I didn’t mean to quit my guitar lessons outright. I’ve been taking lessons for about one and a half years now, and I’ve gone from an unteachable to one of those mediocrities whose friends who all tried to play but never followed through think is great. At least I can take my guitar with me. It’s my most accessible hobby, besides bookworming. I am not sure, on the other hand, what to do with Texas, both with her leg and with her as a horse whose only vocation has been to chase a ball around on a field and knock other horses out of the way. How would she take to being a trail horse, or a jumper, or a pasture ornament? She loves routine, as we all do, until we decide that for some reason, routine isn’t for us and that the enigmatic dream of the unknown would suit us better.

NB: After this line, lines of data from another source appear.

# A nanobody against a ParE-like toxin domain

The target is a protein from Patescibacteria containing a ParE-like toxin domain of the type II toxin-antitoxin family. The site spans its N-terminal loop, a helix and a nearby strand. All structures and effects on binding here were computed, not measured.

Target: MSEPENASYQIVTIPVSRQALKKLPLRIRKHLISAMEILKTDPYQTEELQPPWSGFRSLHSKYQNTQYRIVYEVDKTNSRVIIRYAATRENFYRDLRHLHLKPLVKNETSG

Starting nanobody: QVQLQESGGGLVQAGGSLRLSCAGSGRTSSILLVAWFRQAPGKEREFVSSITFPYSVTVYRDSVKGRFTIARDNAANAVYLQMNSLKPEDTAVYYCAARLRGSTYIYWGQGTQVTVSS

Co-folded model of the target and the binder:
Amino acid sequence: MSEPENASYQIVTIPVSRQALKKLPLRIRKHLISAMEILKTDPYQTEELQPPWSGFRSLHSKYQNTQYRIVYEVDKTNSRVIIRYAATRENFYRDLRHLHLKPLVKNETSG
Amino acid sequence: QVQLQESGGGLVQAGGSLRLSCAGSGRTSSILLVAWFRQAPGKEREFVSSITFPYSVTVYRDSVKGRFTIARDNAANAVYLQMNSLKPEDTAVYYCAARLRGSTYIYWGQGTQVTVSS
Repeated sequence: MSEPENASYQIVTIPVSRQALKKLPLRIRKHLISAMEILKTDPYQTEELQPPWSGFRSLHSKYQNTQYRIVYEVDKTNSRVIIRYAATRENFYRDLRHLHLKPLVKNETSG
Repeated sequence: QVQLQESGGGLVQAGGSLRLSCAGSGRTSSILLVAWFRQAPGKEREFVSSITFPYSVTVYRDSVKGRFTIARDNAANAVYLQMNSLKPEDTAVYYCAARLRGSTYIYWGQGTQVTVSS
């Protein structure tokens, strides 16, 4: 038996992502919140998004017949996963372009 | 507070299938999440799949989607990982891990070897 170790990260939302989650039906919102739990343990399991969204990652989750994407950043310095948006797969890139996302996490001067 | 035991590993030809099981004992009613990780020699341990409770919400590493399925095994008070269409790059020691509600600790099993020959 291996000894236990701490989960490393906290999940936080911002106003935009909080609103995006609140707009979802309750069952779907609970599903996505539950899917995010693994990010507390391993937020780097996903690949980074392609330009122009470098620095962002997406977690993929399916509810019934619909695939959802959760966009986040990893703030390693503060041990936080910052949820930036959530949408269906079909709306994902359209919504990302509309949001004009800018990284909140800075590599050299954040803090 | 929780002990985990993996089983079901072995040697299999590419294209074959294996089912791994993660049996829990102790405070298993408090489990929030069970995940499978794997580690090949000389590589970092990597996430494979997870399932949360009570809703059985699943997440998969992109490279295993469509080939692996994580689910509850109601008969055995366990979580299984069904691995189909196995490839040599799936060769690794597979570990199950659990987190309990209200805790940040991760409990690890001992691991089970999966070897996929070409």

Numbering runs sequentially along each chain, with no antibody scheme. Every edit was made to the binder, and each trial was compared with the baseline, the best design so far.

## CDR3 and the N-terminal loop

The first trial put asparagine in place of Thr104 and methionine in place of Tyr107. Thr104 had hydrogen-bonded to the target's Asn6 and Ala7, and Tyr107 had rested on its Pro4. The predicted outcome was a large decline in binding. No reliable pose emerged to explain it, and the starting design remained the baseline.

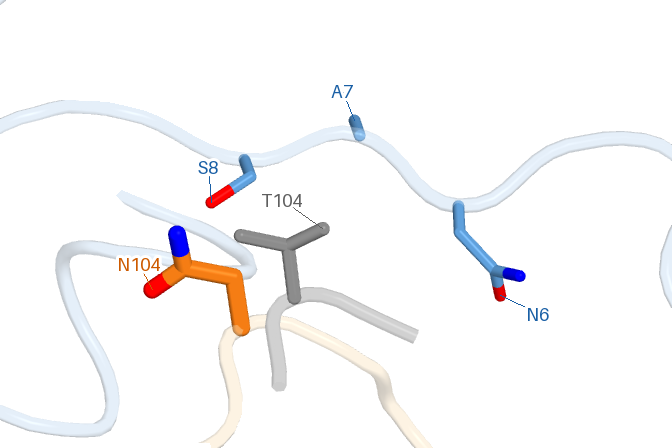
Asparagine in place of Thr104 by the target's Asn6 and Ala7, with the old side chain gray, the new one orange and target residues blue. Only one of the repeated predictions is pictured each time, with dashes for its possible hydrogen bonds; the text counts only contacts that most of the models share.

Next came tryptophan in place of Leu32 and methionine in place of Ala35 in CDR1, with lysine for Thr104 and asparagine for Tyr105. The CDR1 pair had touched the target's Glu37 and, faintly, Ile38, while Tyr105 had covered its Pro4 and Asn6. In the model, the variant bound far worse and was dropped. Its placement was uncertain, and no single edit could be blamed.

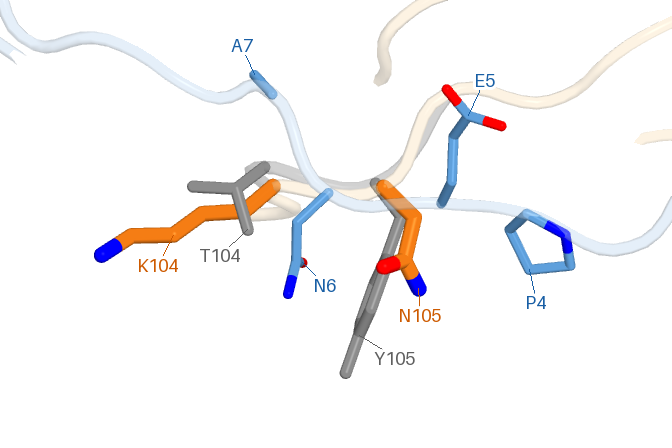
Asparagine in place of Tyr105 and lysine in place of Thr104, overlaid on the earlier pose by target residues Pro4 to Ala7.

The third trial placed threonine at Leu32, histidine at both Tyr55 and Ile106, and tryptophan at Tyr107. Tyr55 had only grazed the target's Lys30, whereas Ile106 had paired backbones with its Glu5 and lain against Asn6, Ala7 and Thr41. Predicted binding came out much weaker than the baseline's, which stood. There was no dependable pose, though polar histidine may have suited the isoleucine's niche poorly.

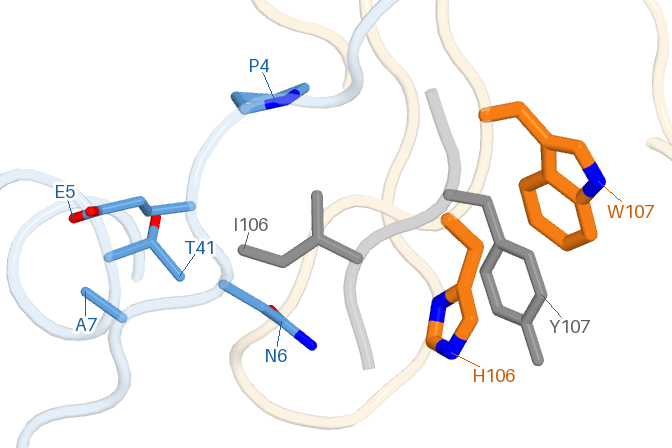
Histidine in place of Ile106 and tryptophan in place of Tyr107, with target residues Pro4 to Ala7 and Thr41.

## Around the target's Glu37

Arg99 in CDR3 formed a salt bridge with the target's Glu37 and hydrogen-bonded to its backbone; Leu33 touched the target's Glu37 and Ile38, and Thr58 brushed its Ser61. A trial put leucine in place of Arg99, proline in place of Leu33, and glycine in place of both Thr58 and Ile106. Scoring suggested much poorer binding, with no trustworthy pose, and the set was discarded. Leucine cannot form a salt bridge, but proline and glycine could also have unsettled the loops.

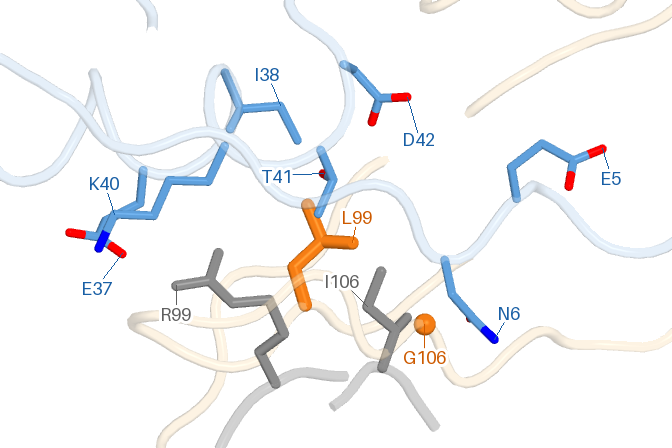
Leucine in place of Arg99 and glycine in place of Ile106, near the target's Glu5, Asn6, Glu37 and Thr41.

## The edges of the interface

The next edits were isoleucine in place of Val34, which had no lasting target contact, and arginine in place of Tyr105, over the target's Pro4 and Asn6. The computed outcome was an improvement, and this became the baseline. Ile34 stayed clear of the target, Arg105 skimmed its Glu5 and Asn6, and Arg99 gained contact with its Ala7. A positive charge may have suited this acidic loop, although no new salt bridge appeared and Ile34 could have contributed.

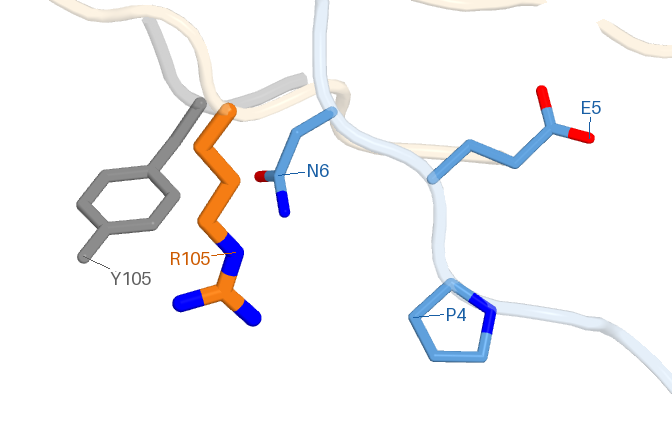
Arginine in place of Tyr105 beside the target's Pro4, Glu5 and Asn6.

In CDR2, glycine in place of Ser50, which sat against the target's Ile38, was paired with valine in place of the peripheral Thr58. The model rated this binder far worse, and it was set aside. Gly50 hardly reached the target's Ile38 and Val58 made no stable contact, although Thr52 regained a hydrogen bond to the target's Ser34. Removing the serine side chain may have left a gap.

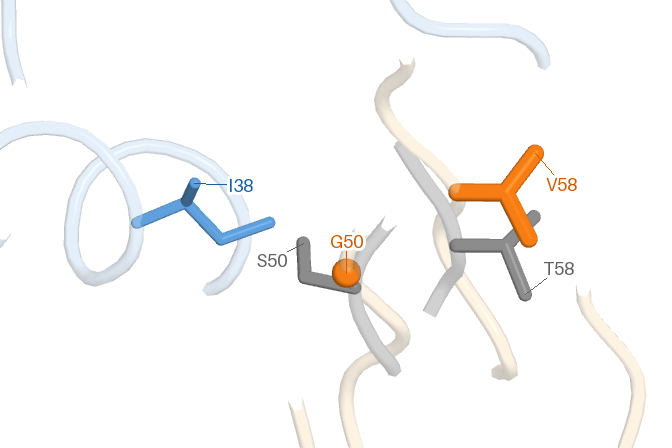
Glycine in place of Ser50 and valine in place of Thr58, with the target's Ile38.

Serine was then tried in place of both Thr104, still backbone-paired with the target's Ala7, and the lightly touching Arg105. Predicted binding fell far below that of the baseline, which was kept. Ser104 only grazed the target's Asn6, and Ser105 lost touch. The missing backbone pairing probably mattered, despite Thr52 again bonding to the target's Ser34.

Except that, it really doesn’t. It makes one give up guitar, and miss hockey, and spoils small victories with excessive bleeding. And yet, I’m terribly drawn to it, the way Jujy is bewitched by caves made from stacks of couch pillows into which she peers with an outstretched neck. Going into the unknown is undoubtedly, even to a small blue bird who loves her daily routine, more exciting than the view from her hanging cage in the middle of a living room in Mountain View, California.

I’m exhausted. Or I’m tranquil. I’m not sure which. I want to quit everything and perch with my hands around my blue birdy teacup on the edge of tomorrow, peering into it, imagining everything that could be on the other side of the darkness.